ラットショットとは、上記You Tube動画で何度も出てくる、ボールがシュート回転をしてサイドに切れていくショットのことです。動画コメントにもあるように、状況に応じ、特に攻撃の時など、絶対に見逃してはいけない状況判断の時に的確なアドバイスをできるようにAPF ACADEMIESで「ラットショット」とネーミングしました。
ボールが相手から逃げていくようにサイドに切れていくので、対戦相手はそのボールをきちんとラケットのスイートスポットで捕らえることが難しくなる、又はラットショットを打たれた時の軌道で、相手はボールを追う足が止まってしまうこともあります。こうして相手のショットのタイミングや最適な打点をはずすことによって、次のショットに大きなプレッシャーを受けることなくポイントを獲得することが出来るようになるのです。
サービスライン付近で比較的浮いたボールが来たときに、逆クロスフォアハンドトップスピンでネットにアプローチをしても、ボールが浮いていればパッシングショットの餌食になってしまいます。
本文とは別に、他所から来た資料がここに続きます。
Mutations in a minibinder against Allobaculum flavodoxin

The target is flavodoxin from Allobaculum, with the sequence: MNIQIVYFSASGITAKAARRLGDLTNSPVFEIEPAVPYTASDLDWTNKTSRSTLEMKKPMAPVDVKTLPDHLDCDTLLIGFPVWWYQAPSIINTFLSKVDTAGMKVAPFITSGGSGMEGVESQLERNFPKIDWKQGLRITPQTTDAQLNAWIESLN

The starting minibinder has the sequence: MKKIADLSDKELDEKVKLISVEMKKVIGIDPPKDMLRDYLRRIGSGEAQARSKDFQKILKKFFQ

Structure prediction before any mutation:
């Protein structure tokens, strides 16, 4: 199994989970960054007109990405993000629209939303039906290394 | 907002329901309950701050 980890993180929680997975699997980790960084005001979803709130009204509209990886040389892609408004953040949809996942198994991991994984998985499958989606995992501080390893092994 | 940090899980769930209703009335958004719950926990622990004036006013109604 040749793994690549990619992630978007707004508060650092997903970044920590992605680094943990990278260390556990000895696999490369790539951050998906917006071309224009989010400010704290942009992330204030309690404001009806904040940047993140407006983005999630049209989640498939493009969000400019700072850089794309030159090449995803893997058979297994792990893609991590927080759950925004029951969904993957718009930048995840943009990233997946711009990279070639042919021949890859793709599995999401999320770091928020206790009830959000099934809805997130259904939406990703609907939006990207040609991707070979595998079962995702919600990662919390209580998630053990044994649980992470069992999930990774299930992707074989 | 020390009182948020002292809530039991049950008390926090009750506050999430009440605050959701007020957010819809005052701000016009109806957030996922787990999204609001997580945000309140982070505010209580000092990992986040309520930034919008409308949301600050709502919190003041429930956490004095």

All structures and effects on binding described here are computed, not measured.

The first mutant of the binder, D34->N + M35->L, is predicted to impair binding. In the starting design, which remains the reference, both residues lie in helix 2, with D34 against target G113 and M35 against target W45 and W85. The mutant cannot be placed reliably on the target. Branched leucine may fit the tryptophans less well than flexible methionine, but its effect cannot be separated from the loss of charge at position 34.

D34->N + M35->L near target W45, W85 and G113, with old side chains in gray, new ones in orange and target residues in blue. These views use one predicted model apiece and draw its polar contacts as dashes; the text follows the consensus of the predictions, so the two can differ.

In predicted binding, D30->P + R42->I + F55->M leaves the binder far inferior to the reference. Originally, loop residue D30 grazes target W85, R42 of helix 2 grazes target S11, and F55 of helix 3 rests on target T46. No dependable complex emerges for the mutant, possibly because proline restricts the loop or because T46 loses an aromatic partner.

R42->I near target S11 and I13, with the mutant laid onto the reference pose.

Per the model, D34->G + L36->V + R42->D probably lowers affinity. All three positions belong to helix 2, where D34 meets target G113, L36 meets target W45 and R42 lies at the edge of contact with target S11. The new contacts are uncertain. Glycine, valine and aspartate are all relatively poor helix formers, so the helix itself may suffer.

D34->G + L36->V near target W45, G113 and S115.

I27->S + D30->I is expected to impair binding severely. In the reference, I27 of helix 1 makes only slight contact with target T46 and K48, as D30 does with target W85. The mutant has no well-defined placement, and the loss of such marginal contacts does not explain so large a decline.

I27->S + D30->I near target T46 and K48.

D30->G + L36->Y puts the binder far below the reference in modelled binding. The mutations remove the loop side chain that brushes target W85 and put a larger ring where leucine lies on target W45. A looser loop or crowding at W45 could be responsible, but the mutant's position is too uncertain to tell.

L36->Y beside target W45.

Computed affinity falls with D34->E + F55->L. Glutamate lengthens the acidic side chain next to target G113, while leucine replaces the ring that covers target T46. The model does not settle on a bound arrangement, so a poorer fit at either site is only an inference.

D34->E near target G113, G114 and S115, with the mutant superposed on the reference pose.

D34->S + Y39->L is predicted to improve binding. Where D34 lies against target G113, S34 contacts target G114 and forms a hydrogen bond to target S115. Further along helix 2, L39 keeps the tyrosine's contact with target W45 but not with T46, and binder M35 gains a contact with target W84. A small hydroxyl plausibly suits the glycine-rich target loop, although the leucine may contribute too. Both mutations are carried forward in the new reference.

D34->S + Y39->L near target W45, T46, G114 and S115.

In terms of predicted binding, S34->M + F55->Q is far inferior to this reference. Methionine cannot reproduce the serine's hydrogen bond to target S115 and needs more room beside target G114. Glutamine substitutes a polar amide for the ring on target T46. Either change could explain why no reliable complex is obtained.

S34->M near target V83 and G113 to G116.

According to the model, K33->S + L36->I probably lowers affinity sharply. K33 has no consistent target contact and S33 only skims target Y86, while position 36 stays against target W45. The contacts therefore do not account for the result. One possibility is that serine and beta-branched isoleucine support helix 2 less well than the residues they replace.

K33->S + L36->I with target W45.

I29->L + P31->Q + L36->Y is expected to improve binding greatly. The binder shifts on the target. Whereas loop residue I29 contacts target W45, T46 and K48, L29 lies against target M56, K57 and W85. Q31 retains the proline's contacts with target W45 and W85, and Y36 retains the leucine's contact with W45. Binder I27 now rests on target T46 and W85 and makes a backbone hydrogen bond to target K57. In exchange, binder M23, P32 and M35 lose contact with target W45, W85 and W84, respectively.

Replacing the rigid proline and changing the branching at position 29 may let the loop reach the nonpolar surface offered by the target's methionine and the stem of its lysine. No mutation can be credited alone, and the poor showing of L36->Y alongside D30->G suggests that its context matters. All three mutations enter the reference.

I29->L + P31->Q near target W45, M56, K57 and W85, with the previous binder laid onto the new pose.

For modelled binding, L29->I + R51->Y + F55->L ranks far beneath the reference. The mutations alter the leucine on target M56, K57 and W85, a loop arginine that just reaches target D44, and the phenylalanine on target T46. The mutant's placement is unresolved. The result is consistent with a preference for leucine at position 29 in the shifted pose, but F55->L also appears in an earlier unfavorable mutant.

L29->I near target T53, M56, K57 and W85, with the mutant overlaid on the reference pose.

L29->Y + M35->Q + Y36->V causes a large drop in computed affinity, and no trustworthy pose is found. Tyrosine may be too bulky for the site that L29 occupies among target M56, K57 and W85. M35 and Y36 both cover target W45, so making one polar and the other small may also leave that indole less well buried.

ですから、こういった状況の際に「ラットショット」を用いていくわけです。
ただしこのラットショットは、状況を選んで打つ必要があります。
回り込みダウンザライン、フォアハンドクロスの時に用いれば、ボールにはサイドスピンが掛かっているわけですから、ボールはコートの外ではなく中に入ってきてしまいます。これでは効果的なボールにはなりません。
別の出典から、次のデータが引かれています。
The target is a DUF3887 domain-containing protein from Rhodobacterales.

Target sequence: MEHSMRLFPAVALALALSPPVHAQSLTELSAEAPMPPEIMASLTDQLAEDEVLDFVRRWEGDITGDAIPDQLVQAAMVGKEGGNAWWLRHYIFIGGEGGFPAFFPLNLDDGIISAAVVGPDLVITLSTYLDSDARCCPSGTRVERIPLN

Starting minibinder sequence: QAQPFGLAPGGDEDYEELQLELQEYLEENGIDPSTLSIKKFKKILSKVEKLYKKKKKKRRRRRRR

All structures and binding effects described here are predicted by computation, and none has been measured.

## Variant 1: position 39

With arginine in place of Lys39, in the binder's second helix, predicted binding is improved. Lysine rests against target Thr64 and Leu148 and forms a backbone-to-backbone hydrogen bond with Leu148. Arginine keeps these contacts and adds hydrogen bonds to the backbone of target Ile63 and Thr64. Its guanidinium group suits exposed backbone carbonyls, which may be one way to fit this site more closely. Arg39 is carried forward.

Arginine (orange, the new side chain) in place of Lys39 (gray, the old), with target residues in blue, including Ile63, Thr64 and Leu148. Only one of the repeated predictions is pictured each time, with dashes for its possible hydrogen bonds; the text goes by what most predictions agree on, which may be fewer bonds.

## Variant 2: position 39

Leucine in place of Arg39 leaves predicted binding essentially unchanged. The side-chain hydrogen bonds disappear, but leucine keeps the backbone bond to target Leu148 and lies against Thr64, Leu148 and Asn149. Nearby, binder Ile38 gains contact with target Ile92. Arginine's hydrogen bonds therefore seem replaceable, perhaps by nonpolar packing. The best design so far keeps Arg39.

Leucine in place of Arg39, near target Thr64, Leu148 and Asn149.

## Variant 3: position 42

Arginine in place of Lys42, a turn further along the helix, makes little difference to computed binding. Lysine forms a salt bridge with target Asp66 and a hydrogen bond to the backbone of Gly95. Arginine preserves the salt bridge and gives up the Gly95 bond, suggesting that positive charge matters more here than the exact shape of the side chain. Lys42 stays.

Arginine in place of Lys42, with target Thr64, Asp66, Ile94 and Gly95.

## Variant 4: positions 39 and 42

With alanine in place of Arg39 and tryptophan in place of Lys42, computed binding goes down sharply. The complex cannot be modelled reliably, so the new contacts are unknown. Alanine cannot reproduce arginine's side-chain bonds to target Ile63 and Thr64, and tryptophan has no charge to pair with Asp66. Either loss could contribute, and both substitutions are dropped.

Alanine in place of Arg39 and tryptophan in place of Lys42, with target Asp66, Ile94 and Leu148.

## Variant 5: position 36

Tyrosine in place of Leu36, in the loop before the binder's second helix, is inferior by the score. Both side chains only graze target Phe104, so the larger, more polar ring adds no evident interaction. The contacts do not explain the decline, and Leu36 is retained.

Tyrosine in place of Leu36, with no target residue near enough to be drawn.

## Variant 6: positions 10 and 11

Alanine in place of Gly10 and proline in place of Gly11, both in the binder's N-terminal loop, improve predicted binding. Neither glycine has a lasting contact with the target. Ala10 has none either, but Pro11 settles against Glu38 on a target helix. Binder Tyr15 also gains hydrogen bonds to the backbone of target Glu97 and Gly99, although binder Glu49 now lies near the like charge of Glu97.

逆クロスや、アプローチダウンザライン等の正しいシチューエーションの中で打つことによって効果を発揮するのです。
つまり、戦術の中で用いることで効果的なショットとなるので、常に戦術練習と平行して練習していく必要があるでしょう。
7月上旬に選手を引率したITF Junior Thailandでも、このラットショットを効果的に使用している選手がいました。その選手は明らかに完全にこのショットを狙って打って多くのポイント獲得していましたが、対戦相手はどうしてやられているのか気づいてはいないようでした。このラットショットを上手く使っていた選手は、タイのU16のNo1の選手とあとから聞いて、自然に納得出来たのでした。
ボールは一生懸命打っているんだけど、なかなか1本が決まらなくて困っている人にとってこの「ラットショット」を身につけることで、ポイントを取るパターンが増えることは間違いないです。この「ラットショット」、勝つためのキーショットとも言えるのではないでしょうか。